Ovarian Cancer Clinical Trial
Official title:
A Phase II Evaluation of Docetaxel (NSC #628503) Plus Trabectedin (Yondelis®), R279741, IND # 101018) With Growth Factor Support in the Third-Line Treatment of Recurrent or Persistent Ovarian, Fallopian Tube or Primary Peritoneal Cancer
RATIONALE: Drugs used in chemotherapy, such as docetaxel and trabectedin, work in different
ways to stop the growth of tumor cells, either by killing the cells or by stopping them from
dividing. Colony-stimulating factors, such as G-CSF and pegfilgrastim, may help the immune
system recover from the side effects of chemotherapy. Giving combination chemotherapy
together with G-CSF or pegfilgrastim may kill more tumor cells.
PURPOSE: This phase II trial is studying the side effects and how well giving docetaxel and
trabectedin together with G-CSF or pegfilgrastim works in treating patients with recurrent or
persistent ovarian epithelial cancer, fallopian tube cancer, or primary peritoneal cavity
cancer.
OBJECTIVES:
Primary
- To estimate the antitumor activity of docetaxel plus trabectedin in patients with
persistent or recurrent ovarian epithelial, fallopian tube, or primary peritoneal cavity
cancer primarily through the frequency of objective tumor responses.
- To determine the nature and degree of toxicity of docetaxel plus trabectedin in this
cohort of patients.
Secondary
- To estimate the progression-free survival and overall survival of patients treated with
docetaxel and trabectedin.
OUTLINE: Patients receive docetaxel IV over 1 hour and trabectedin IV over 3 hours on day 1.

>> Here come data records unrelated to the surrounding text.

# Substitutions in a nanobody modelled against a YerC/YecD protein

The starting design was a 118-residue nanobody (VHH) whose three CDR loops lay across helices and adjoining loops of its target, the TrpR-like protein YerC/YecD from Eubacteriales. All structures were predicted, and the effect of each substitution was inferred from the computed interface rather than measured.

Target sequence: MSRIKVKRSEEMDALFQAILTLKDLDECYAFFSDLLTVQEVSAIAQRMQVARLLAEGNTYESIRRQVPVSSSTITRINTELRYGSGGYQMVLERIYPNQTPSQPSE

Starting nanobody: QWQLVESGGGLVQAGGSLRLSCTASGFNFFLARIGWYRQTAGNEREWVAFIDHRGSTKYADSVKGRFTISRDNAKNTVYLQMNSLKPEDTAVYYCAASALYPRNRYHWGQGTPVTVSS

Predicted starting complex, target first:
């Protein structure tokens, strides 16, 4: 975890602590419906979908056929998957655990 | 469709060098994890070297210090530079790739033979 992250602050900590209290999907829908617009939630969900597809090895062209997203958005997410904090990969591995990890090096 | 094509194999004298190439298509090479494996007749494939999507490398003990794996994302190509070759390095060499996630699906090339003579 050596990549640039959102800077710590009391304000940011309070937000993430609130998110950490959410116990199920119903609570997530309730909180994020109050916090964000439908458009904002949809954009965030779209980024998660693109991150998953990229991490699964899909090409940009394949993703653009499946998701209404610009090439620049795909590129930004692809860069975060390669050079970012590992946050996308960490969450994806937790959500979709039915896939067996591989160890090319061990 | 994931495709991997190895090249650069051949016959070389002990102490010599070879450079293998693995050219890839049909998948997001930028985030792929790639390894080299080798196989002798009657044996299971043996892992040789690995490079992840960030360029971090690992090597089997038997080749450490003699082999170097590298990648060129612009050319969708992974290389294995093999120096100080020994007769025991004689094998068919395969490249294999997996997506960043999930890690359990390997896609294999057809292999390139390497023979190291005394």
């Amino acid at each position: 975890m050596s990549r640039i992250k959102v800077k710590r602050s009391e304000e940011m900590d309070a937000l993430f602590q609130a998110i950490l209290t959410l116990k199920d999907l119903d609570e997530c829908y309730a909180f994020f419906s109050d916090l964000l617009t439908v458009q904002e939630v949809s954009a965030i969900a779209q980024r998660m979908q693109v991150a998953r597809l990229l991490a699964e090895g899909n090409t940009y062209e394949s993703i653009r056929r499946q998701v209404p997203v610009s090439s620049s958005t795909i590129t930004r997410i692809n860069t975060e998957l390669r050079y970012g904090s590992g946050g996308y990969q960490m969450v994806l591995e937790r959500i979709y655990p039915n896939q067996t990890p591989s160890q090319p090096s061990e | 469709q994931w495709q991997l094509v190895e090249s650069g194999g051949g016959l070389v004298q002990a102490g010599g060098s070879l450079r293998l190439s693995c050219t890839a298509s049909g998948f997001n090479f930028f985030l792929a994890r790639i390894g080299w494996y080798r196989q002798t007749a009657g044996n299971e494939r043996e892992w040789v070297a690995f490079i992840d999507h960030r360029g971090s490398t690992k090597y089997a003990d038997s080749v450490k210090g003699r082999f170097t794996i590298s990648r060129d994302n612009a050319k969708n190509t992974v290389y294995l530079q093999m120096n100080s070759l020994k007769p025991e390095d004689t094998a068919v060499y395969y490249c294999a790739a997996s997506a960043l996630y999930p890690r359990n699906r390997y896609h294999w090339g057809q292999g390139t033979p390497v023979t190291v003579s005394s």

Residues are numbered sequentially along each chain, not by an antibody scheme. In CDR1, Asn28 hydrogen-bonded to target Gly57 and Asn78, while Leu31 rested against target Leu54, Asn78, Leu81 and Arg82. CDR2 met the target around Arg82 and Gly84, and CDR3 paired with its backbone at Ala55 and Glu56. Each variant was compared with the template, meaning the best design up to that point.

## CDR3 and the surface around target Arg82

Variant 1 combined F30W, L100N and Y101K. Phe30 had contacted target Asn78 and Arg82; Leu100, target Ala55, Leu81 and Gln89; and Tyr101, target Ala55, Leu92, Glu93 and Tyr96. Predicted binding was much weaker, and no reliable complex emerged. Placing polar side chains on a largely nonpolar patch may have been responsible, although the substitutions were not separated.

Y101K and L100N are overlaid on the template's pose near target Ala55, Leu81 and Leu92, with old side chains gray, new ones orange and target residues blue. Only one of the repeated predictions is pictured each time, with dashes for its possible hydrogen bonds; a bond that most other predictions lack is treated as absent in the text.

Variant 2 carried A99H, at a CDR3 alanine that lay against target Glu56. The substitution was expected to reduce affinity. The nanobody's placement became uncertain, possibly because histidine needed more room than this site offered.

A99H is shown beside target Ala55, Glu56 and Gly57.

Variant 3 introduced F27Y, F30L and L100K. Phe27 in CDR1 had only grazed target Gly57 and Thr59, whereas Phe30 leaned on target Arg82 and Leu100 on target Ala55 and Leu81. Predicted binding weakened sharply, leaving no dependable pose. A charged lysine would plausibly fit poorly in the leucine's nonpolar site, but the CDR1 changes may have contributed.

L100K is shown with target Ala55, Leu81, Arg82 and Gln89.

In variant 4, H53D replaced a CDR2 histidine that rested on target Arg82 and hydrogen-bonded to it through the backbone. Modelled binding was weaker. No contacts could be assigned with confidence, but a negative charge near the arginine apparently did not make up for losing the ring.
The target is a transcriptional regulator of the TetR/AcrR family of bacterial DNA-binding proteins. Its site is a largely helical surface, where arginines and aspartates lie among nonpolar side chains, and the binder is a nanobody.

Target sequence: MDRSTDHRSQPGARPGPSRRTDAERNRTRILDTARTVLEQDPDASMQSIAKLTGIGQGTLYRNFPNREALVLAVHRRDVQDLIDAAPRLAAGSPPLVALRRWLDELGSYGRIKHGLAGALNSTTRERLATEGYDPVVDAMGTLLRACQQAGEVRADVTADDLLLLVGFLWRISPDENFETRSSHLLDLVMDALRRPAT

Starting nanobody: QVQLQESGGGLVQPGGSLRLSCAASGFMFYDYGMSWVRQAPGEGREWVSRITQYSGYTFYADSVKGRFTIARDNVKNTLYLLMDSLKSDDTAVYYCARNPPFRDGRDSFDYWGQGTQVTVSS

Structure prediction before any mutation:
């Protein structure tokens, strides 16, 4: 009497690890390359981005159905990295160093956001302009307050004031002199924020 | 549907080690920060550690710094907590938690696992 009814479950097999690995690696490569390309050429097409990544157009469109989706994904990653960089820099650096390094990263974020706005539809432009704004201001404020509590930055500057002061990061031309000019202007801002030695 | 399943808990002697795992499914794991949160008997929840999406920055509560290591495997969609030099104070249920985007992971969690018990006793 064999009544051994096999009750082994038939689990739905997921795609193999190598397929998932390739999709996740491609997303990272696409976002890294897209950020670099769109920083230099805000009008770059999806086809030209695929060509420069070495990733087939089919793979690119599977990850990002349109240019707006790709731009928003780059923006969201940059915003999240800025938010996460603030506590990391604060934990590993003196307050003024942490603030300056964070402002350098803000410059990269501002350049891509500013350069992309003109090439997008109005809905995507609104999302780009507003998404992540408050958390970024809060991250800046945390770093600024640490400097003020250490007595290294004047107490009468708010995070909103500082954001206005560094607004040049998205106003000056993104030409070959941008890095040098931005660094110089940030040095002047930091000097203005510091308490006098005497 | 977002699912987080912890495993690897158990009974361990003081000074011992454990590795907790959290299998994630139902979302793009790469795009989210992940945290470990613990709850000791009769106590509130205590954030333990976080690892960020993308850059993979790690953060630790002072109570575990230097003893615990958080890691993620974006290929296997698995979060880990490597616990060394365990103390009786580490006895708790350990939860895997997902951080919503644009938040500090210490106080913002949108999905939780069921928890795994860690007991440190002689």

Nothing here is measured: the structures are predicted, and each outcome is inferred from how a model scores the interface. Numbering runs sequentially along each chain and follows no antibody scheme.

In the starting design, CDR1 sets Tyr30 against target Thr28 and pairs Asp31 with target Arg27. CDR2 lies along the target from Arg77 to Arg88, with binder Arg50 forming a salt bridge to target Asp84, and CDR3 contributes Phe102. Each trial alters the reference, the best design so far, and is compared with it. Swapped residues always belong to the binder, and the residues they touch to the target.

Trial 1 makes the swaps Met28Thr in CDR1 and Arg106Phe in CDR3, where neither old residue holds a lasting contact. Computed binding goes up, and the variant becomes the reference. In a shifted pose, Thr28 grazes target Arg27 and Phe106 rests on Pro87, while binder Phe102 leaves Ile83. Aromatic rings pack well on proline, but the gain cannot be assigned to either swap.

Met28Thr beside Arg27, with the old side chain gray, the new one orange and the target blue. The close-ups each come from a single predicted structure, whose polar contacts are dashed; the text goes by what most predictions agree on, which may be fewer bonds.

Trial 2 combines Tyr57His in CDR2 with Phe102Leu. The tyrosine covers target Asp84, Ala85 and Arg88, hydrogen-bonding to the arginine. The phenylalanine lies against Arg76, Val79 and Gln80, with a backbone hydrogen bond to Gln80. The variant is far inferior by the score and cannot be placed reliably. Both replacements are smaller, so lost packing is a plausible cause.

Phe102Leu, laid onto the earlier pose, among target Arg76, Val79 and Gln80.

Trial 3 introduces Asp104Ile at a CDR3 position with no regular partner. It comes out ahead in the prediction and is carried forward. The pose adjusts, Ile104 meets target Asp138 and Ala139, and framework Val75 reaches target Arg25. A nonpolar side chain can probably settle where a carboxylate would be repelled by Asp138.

Patients also receive pegfilgrastim subcutaneously (SC) on day 1 OR filgrastim (G-CSF) IV
over 15-30 minutes or SC once daily beginning on day 1 and continuing until blood counts
recover. Treatment repeats every 3 weeks in the absence of disease progression or
unacceptable toxicity.
After completion of study treatment, patients are followed every 3 months for 2 years and
then every 6 months for 3 years.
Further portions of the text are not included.